Three application domains defined - Guarantee, Action, Reference.
Guarantee uses AWS SQS queues to guarantee state and execution. We store the original Ethereum-signed message in its own queue keyed by Msg_ID. This is the only place the original message ever exists until it is archived.
Action has a feeder queue which receives Msg_ID. The controller pulls queue entries, references the original message and finds current state. Current state is fed into state machine which determines the next action to execute. When a action executes, it pulls the original message, executes its action, changes Msg_State, and updates the original message. Then it submits the Msg_ID to the feeder queue for the next iteration through the controller.
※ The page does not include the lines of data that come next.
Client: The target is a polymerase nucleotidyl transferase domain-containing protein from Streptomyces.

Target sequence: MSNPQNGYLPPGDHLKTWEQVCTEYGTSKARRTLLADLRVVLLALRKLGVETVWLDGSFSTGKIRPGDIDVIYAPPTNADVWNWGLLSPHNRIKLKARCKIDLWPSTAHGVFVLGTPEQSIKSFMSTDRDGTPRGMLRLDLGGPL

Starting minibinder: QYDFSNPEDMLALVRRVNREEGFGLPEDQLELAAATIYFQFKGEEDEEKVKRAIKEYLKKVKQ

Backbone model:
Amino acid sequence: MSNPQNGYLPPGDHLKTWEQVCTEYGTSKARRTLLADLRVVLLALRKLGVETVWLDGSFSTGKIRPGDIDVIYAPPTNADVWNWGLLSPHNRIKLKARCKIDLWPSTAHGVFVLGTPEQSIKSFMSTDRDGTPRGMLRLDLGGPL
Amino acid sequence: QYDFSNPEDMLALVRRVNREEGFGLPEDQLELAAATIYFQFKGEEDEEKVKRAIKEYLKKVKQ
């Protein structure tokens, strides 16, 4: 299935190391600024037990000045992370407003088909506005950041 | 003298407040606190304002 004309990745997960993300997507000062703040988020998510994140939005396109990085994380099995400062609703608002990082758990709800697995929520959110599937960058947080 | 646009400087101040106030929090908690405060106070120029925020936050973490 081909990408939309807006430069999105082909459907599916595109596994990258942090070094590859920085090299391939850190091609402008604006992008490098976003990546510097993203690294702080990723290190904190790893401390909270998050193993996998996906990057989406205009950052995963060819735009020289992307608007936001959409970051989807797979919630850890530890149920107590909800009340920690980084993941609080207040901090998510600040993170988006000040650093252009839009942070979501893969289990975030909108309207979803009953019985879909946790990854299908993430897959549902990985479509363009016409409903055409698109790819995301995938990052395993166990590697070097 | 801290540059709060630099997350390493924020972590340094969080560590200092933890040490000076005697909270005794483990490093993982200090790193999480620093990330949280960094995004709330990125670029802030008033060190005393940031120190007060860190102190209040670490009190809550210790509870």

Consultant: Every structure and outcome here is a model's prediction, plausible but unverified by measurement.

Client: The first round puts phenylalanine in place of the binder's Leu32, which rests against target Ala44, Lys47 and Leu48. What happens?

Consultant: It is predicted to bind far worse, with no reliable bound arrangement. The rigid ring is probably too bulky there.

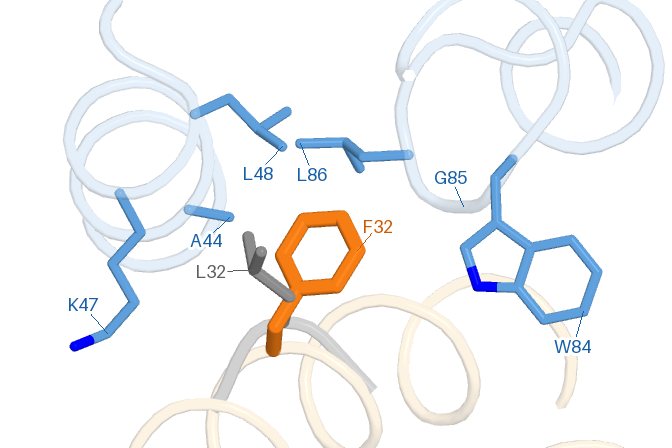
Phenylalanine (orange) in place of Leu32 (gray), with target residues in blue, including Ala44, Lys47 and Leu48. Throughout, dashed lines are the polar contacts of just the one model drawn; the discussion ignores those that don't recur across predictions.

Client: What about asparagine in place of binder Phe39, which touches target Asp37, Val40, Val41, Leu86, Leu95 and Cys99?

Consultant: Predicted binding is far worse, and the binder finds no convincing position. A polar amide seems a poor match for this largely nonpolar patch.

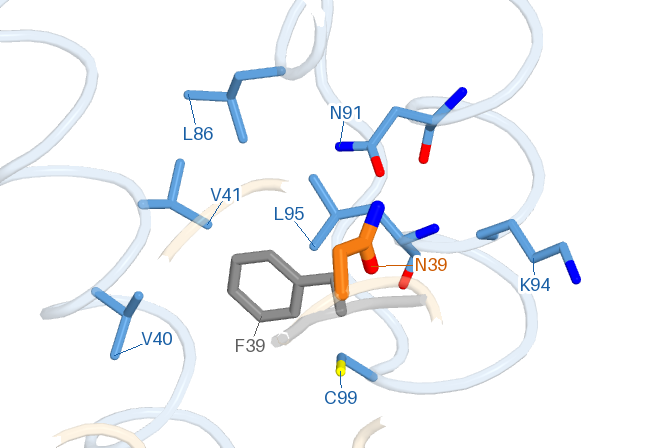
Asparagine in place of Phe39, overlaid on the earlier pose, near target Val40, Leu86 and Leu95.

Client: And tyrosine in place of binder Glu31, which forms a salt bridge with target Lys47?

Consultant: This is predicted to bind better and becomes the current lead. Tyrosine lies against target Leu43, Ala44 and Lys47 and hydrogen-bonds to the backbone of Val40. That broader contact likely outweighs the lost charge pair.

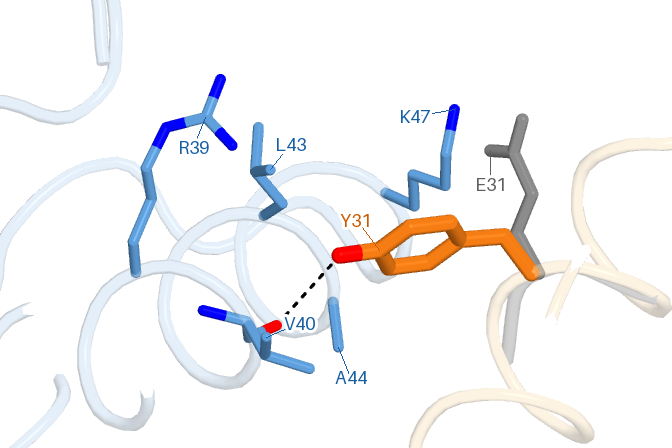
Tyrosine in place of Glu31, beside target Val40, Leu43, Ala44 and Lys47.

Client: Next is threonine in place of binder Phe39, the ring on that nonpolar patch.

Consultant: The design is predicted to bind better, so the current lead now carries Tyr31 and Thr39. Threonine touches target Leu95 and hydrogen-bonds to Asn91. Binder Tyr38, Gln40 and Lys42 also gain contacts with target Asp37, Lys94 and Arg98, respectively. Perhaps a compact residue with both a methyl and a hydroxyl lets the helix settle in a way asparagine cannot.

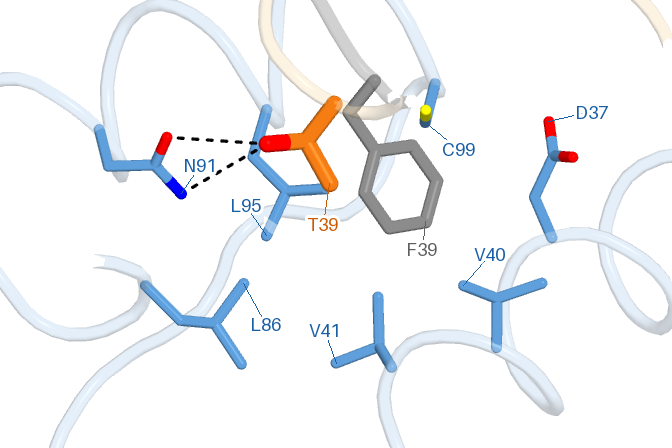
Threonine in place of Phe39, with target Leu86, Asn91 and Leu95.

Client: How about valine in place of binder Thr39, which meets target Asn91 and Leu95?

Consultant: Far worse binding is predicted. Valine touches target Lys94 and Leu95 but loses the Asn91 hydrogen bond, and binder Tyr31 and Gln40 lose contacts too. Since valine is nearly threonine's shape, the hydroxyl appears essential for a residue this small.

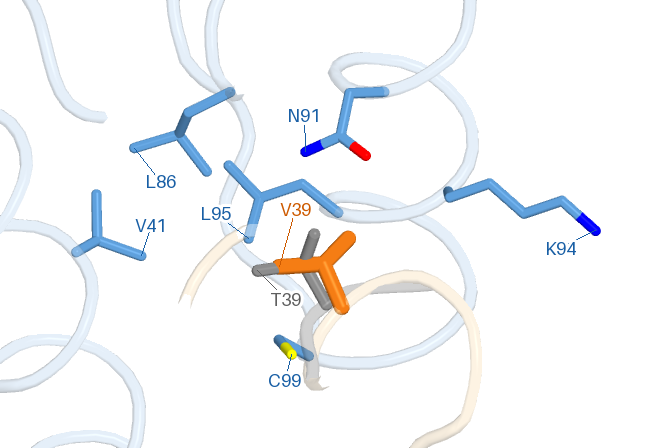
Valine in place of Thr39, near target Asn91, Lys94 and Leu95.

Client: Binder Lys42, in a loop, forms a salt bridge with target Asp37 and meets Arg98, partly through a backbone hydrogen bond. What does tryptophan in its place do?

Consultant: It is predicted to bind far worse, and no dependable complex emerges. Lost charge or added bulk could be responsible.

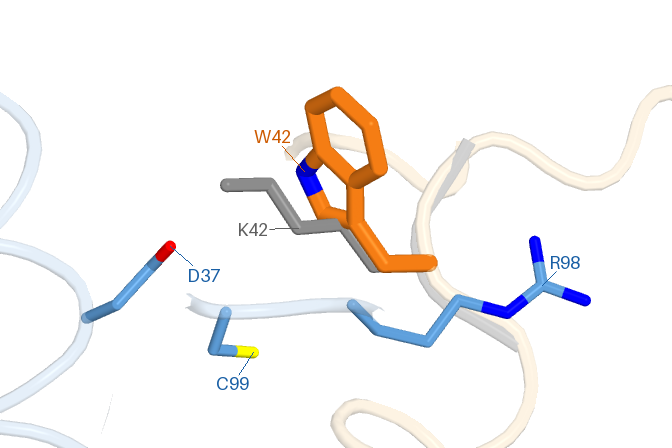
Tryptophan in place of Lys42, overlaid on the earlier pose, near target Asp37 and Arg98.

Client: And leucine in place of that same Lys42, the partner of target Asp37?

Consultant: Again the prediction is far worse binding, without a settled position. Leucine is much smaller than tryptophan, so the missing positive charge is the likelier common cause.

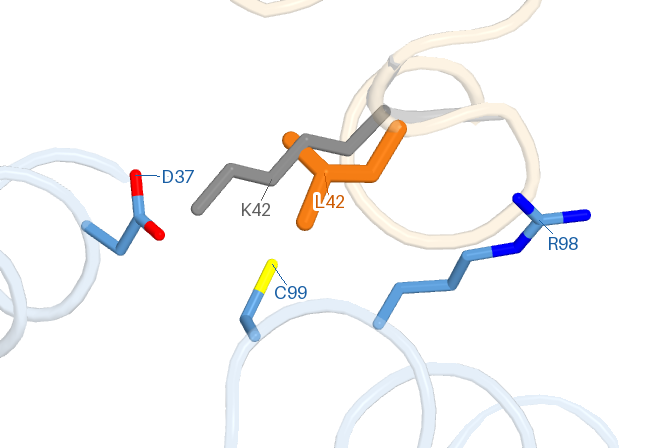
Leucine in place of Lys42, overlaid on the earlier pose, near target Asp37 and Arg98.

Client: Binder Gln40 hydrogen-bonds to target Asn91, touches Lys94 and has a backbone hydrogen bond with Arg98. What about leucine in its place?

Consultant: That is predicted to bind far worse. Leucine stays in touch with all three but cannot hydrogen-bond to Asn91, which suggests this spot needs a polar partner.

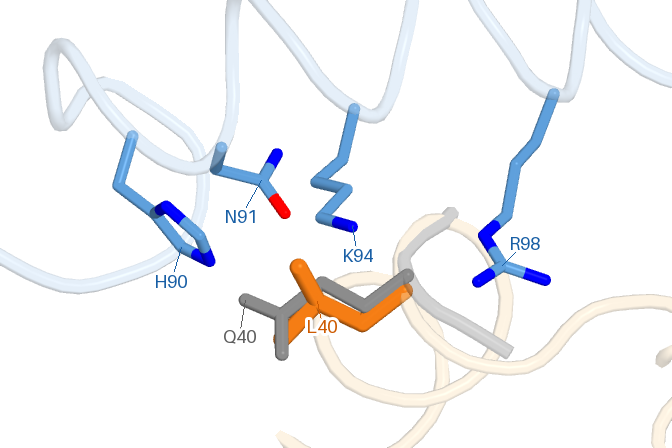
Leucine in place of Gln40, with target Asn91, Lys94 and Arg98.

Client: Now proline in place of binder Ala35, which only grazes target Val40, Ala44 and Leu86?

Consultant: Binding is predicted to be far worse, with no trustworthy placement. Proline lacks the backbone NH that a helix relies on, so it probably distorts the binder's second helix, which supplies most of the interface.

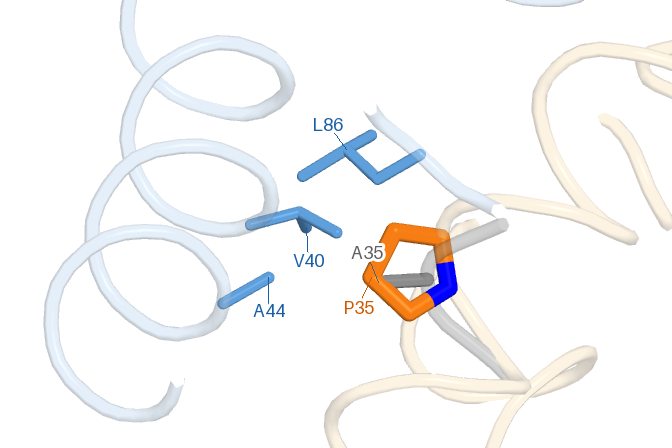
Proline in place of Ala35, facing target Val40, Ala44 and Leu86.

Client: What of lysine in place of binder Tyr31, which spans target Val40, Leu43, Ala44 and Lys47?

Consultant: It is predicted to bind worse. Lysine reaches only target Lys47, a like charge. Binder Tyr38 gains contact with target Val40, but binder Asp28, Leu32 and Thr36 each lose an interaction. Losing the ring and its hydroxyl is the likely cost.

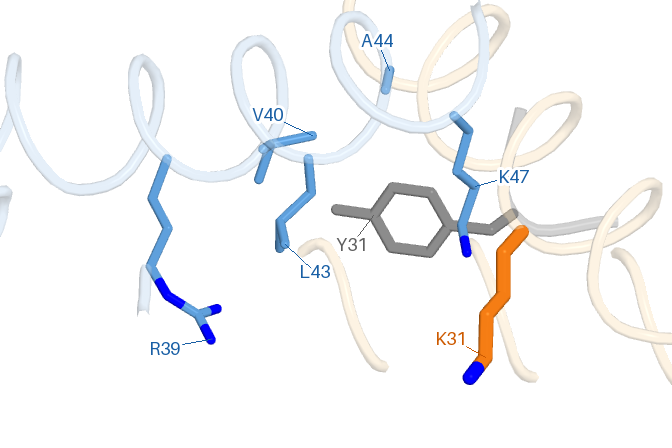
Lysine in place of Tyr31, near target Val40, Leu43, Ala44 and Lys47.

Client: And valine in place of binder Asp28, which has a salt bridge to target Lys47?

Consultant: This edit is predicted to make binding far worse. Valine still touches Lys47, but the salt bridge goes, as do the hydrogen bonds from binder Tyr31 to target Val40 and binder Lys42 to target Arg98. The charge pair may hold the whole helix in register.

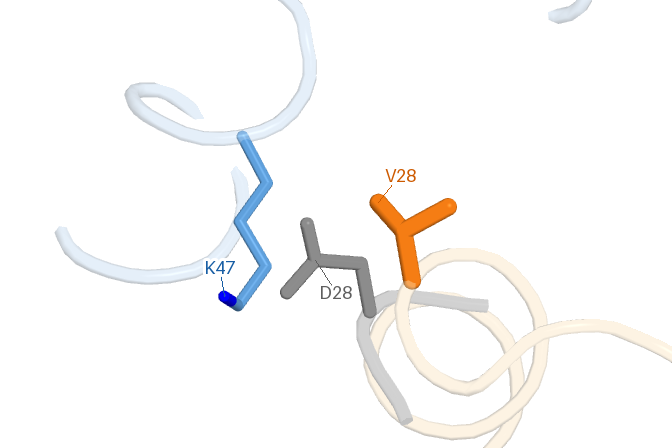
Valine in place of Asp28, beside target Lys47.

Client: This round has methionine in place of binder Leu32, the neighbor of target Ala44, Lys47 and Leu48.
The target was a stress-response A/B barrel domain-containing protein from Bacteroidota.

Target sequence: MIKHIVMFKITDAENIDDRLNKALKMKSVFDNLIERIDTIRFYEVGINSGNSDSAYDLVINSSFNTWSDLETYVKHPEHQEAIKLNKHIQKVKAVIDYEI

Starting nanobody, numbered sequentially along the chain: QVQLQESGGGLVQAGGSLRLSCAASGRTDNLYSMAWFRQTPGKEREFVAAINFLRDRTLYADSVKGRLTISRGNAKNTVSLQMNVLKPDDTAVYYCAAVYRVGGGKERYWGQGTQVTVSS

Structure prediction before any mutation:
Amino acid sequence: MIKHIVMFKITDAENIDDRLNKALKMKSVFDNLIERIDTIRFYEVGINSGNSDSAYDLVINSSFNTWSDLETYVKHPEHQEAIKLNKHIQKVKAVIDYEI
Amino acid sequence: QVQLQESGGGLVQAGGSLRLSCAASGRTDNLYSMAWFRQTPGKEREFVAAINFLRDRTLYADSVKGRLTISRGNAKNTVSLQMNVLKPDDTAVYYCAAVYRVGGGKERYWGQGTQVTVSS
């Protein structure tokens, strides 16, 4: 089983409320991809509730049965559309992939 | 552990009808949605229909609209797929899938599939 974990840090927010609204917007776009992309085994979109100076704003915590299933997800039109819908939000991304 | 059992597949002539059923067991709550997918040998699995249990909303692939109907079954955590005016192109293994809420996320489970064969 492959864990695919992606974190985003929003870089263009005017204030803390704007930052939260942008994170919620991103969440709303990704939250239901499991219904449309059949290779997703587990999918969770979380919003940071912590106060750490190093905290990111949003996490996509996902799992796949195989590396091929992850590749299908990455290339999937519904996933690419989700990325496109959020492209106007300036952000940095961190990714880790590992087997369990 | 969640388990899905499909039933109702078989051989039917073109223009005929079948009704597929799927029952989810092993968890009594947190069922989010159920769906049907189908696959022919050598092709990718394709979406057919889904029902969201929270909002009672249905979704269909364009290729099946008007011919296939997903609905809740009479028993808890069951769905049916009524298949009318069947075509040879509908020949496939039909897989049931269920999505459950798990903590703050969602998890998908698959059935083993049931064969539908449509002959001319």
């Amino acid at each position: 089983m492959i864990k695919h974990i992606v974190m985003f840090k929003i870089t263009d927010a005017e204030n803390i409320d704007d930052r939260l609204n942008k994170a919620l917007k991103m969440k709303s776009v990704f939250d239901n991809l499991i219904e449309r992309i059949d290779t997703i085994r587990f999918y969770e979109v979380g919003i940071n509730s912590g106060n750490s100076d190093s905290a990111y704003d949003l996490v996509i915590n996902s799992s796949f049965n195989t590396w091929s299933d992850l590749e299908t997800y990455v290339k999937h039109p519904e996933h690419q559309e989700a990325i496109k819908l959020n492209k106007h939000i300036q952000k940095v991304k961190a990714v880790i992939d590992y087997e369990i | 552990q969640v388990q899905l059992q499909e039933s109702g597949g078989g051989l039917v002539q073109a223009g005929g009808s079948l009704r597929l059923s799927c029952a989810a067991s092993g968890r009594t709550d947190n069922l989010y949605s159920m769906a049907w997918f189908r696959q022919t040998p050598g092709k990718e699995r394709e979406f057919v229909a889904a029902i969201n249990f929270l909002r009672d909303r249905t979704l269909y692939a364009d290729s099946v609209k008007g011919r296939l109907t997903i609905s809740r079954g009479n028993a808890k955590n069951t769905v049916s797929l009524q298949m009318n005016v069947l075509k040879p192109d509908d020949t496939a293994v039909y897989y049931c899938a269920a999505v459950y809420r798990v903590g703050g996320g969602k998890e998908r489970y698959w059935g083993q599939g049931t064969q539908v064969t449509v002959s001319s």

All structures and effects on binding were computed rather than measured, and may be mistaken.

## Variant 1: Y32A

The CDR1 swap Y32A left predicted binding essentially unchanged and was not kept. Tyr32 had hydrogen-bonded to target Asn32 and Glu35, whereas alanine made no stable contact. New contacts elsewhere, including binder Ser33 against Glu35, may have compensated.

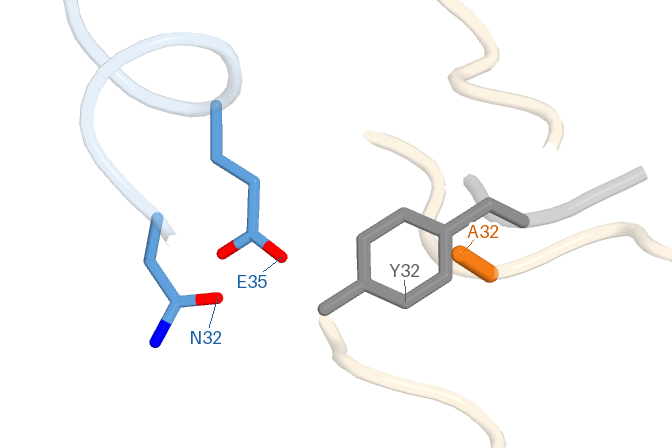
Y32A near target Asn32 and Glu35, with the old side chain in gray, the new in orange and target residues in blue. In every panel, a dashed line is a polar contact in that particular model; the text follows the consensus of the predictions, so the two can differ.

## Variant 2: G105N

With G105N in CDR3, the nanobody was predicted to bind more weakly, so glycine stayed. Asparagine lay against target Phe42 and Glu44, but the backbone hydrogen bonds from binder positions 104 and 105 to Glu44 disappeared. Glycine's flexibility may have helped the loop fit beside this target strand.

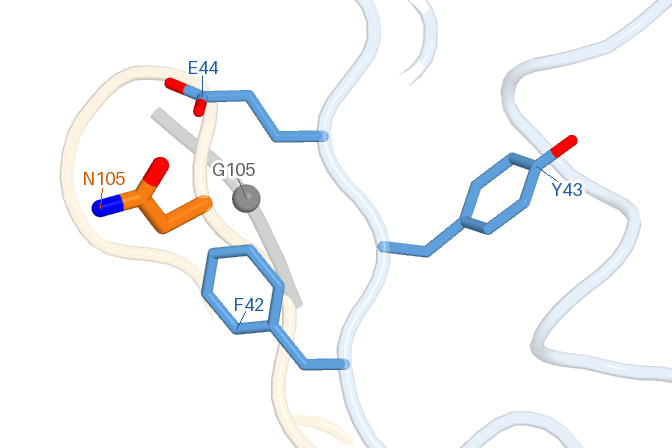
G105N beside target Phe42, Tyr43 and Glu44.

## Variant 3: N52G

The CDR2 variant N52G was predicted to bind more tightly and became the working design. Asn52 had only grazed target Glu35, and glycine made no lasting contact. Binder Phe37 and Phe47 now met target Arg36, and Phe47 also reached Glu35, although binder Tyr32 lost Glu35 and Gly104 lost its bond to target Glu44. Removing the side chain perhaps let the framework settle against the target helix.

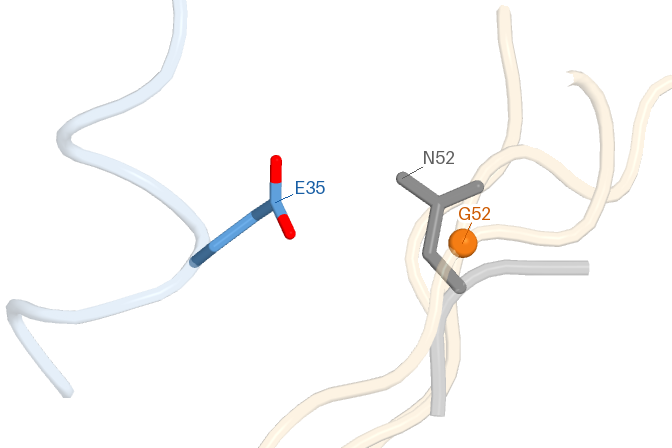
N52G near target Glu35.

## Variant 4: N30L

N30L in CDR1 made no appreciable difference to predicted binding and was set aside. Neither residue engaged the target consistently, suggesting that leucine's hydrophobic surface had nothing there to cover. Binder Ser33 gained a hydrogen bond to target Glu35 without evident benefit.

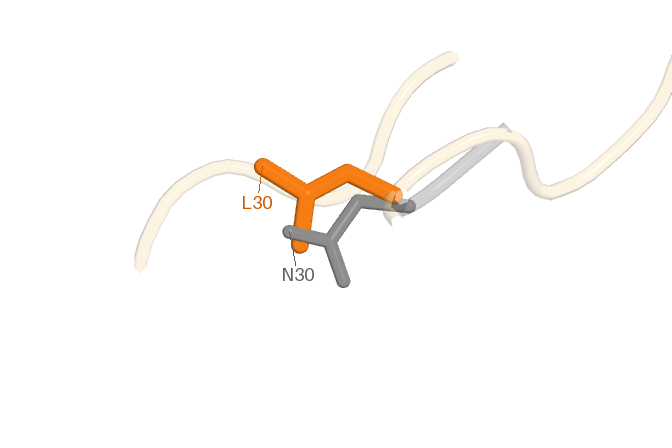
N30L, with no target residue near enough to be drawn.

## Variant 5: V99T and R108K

Reference receives a subset of the message attributes used for reporting/tracking purposes, such as creation_date, client_id, etc. The original message is immutable except for Msg_State. The controller updates Reference with current state before each iteration.
Most complexity is isolated in the State Machine/Rule Engine, so most future changes are there. The rest of the system should be stable, needing few changes except the addition of new actions.
There should have been an additional API which issued Msg_ID as generated by the host system. This would be the initial client call so that the subsequent Msg_ID can be added into the message before it's signed, making it part of the immutable structure.
There's duplicate data between the three domains, Guarantee is the system of record if we get a data mismatch. There's also a need to store intermediate data which may get passed from action to action, so add a Msg_Ext message to the queue. There's a coordination issue we can solve with Json schemas.